In other fighting, at least two people were killed and 22 injured elsewhere in Ukraine since Thursday, according to figures from the Ukrainian President’s Office.
Donetsk governor Pavlo Kyrylenko said a Russian strike hit the city of Kramatorsk, where some Ukrainian military units are based, destroying a school and residential building. Russian shelling hit 11 cities and villages in the region, killing 12 civilians, he said.
Mr Zelensky, who has been rallying his country for the planned offensive, said in a social media post that “our path ahead is not easy”, but Ukraine was “much stronger now than last year or in any other year of this war for freedom and independence of our country”.

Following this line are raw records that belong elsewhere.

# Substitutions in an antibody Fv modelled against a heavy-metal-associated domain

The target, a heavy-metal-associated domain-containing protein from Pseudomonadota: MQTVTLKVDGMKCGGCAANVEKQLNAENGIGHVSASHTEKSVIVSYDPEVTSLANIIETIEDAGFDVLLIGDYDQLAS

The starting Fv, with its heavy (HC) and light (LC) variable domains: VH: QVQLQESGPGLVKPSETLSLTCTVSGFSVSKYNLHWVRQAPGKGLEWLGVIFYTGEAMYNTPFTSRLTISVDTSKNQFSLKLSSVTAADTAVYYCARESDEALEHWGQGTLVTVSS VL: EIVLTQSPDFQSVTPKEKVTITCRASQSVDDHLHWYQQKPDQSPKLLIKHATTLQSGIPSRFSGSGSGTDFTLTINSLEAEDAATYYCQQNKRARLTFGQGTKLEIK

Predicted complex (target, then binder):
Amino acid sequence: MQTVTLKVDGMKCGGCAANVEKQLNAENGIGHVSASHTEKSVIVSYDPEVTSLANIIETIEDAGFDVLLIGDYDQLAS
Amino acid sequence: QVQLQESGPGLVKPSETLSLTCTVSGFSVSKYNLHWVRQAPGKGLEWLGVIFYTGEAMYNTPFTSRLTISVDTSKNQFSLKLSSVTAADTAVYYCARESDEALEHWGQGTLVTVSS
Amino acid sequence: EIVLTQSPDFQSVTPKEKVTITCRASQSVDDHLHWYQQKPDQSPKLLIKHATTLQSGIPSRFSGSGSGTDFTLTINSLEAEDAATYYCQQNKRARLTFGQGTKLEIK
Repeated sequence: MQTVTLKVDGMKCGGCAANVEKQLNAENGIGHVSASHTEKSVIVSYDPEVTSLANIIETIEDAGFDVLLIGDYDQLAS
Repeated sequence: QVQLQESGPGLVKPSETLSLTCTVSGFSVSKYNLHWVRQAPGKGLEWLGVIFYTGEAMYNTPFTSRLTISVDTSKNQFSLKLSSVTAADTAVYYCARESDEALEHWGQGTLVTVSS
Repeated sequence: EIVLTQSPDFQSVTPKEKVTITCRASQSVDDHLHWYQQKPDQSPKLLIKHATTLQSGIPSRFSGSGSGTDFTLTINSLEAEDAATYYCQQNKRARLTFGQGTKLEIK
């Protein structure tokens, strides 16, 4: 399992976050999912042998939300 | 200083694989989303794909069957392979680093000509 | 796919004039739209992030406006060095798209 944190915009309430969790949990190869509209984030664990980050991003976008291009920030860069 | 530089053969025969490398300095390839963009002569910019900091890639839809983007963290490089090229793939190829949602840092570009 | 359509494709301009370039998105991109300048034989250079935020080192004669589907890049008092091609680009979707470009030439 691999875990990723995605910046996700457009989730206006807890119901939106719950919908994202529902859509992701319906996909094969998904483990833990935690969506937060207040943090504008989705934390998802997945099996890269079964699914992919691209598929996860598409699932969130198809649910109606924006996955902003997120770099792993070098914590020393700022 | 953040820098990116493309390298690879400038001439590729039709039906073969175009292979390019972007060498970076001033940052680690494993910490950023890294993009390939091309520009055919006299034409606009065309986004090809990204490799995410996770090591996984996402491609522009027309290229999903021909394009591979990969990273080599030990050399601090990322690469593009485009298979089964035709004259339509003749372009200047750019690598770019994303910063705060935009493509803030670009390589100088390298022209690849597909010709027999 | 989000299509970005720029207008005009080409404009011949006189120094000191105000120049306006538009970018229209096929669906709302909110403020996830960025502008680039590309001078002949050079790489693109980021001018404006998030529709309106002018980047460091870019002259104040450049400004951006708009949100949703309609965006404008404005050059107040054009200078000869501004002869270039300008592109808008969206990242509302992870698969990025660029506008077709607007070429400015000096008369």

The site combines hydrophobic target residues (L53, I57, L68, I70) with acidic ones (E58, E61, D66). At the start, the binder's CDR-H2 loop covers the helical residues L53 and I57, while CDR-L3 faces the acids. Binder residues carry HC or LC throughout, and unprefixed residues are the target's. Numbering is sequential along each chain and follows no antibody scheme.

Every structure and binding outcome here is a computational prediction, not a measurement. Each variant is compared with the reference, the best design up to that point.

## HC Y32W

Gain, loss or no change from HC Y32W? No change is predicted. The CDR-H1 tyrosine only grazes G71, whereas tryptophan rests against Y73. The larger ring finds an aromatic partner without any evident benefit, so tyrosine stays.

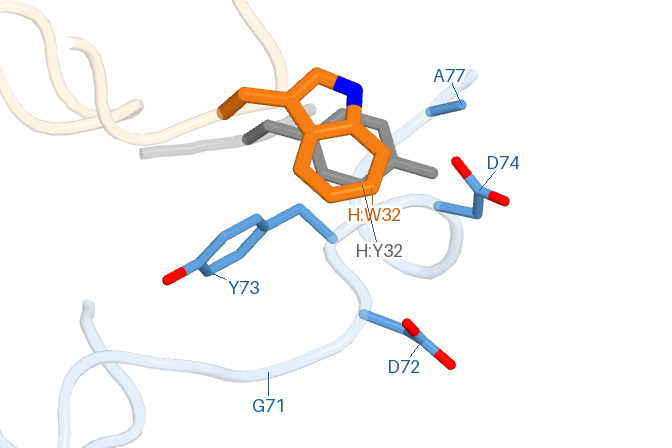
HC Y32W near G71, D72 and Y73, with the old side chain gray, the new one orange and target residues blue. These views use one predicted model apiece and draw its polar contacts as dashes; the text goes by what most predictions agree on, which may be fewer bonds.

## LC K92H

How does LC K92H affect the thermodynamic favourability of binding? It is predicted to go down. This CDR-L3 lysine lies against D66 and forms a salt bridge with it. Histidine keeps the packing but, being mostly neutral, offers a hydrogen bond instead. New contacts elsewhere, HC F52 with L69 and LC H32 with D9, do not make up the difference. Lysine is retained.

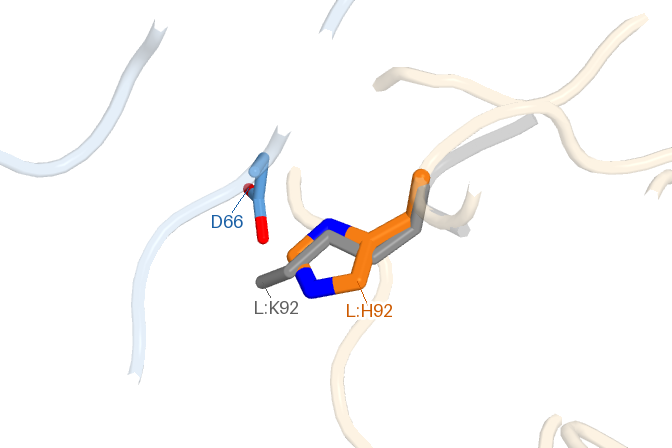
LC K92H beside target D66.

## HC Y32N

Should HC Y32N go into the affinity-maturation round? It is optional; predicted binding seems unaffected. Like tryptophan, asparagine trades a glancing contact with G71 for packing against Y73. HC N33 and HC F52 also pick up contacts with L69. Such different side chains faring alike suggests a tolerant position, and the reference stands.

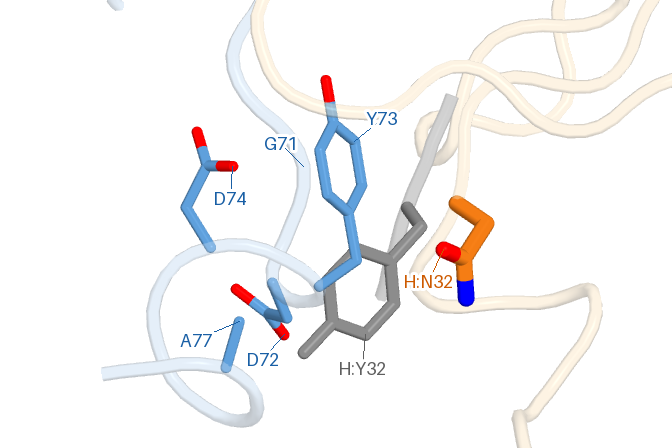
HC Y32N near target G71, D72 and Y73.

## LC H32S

Since the start of this year, Kyiv has received hundreds of new Western tanks and armoured vehicles, holding them back in preparation for the offensive.
On Friday, Mr Zelensky thanked the prime minister, Rishi Sunak for the donation of Storm Shadow cruise missiles that would mark a “significant enhancement” of Ukraine’s efforts in the fight against Russia’s invasion.
After a call with Mr Sunak on Friday, the Ukrainian president said the two leaders had discussed “further cooperation” on defence.
It came after the defence secretary, Ben Wallace, confirmed to MPs that he and Mr Sunak had agreed to authorise the donation of long-range cruise missiles after continued Russian attacks on Ukraine.